Based on Equation 1, which provides the instantaneous voltage drop across an inductor, this behavior is expected; an increase in the rise time will result in a lower voltage drop. This indicates that decoupling capacitors are more important for signals with faster edges. With the 4V drop from Figure 5, the 50ns rise time from Figure 3, and the measure 275mA calculated from the results of Figure 2, the loop inductance is 727nH.

The voltage drop on the PDN for the fast edge is shown in Figure 3 where the voltage drops to nearly half of its initial value. Adding a decoupling capacitor close to the MOSFET reduces this voltage drop significantly. This result is the same whether using a 1μF or 1,000μF capacitor because either is large enough to provide enough charge to overcome the instantaneous drop in voltage. Equation 2 can be used to determine the minimum capacitor size, C, needed to limit the instantaneous voltage drop, dV, for a signal with a rise time of dt and a current of i.

Moving the capacitor further from the MOSFET results in increased noise when compared to placing it close, however, it still provides an improvement over not having a decoupling capacitor. This results from the increased inductance from the breadboard rail between the MOSFET and the capacitor. An equivalent circuit shows this relationship in Figure XXXX.

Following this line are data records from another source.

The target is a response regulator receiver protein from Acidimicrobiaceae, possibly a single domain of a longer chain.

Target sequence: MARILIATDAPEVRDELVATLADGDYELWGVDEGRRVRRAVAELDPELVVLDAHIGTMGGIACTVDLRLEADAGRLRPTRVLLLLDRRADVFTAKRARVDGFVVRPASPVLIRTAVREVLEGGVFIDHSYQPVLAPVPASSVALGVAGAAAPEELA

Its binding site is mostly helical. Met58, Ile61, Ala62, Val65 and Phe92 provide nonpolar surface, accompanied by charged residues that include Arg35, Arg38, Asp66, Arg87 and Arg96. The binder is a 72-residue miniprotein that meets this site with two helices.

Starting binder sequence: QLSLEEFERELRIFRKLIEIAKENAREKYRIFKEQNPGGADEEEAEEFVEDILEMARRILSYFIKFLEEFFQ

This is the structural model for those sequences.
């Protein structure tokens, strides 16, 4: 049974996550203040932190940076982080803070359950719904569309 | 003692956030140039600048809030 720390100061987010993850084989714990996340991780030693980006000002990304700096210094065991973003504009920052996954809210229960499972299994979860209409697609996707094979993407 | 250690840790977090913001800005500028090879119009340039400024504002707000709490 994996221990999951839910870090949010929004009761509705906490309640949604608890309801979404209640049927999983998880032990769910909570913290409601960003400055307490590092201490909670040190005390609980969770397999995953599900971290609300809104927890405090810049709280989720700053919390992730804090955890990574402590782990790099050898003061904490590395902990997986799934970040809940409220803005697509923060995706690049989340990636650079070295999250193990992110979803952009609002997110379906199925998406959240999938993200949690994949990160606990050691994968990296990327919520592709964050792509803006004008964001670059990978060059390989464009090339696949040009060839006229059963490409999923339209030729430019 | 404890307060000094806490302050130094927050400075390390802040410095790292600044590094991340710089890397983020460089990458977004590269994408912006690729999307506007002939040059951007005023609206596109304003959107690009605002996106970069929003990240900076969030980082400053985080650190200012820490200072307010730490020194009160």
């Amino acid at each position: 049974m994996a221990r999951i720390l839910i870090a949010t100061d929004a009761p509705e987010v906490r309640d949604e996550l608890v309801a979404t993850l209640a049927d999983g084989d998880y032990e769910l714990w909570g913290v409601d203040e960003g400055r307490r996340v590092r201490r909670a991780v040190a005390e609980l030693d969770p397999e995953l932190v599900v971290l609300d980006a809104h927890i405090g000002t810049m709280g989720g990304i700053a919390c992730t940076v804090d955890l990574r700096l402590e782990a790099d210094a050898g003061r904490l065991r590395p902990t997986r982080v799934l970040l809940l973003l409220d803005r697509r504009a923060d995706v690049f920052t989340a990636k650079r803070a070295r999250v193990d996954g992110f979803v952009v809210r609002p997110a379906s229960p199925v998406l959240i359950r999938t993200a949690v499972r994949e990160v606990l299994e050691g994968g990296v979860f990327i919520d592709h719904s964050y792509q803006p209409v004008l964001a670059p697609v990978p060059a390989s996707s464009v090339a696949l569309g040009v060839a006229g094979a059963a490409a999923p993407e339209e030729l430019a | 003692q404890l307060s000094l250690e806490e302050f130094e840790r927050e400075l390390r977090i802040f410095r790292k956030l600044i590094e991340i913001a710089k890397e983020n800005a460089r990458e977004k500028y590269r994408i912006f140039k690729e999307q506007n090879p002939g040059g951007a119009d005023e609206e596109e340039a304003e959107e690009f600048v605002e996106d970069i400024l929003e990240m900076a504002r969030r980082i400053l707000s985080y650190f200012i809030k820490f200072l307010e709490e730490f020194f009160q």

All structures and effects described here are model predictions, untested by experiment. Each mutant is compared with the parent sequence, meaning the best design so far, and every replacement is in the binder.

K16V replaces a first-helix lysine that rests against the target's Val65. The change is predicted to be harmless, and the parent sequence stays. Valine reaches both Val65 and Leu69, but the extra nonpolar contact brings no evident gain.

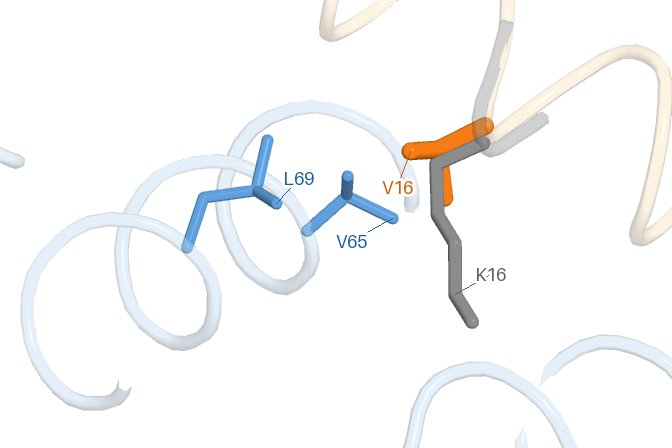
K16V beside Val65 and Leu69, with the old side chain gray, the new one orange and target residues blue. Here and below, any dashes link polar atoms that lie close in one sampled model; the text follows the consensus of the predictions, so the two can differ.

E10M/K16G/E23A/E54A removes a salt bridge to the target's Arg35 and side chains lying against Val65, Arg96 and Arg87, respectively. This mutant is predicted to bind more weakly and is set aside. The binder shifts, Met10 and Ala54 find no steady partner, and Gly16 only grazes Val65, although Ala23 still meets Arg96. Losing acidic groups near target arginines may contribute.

Finally, the rail collapse for the different capacitors was analyzed as shown in Figures 7 and 8 for both the slow and fast edges. Although the increase in capacitance does not impact switching noise in this case, it does impact rail collapse. The larger capacitor can maintain the voltage better, but both capacitors keep the voltage drop within a few millivolts of the initial value. 

The key takeaways from this experiment are that signals with fast rise times are more impacted by switching noise and placing decoupling capacitors close to the relevant component greatly reduces the switching noise.  Equation 1 can be used to estimate the loop inductance and Equation 2 can be used to estimate a minimum capacitor size required to meet a voltage drop requirement.